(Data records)
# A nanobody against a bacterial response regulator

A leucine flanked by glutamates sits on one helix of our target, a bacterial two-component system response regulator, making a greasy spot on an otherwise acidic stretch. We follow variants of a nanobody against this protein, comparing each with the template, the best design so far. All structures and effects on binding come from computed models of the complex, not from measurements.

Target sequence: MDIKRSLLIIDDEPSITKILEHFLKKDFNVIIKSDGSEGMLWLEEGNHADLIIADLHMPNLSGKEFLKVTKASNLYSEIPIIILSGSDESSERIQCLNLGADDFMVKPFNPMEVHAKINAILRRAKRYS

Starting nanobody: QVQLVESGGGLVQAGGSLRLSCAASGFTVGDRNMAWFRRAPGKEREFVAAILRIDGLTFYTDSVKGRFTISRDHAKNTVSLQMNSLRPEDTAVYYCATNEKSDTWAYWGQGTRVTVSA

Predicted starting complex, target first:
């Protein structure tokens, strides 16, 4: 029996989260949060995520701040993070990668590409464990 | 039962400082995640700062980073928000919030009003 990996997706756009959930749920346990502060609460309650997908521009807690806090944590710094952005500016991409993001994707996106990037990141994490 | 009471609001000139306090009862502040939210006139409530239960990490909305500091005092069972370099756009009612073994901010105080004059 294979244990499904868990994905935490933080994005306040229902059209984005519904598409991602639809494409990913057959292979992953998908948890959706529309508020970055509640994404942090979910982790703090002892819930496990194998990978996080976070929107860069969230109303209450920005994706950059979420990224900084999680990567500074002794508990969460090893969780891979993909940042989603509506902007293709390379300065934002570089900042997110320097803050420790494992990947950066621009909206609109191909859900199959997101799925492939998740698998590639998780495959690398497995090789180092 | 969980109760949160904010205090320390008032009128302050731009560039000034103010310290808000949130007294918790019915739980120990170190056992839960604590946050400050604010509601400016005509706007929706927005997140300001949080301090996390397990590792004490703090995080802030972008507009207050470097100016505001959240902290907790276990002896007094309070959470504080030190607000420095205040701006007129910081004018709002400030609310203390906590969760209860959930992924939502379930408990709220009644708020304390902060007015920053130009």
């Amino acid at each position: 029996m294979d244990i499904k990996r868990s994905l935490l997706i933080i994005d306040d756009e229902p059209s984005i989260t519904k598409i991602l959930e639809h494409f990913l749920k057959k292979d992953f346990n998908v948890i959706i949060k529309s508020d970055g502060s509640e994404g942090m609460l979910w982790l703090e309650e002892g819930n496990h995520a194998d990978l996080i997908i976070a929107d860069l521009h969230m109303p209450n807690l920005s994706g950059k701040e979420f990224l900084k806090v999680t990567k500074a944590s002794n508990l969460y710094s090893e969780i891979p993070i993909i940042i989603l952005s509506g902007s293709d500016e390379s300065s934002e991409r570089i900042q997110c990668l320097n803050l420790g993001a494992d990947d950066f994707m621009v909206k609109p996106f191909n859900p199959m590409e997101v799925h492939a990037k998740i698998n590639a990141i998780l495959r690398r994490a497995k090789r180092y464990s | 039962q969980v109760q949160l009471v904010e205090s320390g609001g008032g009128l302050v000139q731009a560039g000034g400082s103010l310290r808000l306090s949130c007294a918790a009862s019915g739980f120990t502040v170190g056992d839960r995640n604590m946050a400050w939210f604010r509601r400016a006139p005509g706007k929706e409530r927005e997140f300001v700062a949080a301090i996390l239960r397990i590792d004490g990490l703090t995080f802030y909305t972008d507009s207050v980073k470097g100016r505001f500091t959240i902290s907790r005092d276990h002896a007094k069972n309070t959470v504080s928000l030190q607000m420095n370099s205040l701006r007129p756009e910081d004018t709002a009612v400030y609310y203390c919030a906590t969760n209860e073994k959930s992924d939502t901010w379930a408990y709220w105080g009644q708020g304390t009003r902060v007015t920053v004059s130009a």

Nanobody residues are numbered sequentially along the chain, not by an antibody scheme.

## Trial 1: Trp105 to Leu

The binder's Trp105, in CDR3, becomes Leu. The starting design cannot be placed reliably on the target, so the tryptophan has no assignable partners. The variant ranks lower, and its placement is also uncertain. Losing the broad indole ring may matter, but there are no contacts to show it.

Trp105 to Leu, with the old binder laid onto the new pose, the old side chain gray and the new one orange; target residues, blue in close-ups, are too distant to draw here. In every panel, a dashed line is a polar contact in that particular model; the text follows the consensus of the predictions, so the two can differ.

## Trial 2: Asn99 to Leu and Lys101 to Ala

What you should do >>
From the data above, output only the lines between the line containing "## Trial 1: Trp105 to Leu" and the line containing "The binder's Trp105, in", inclusive, exactly as written.

Final answer >>
## Trial 1: Trp105 to Leu

The binder's Trp105, in CDR3, becomes Leu. The starting design cannot be placed reliably on the target, so the tryptophan has no assignable partners. The variant ranks lower, and its placement is also uncertain. Losing the broad indole ring may matter, but there are no contacts to show it.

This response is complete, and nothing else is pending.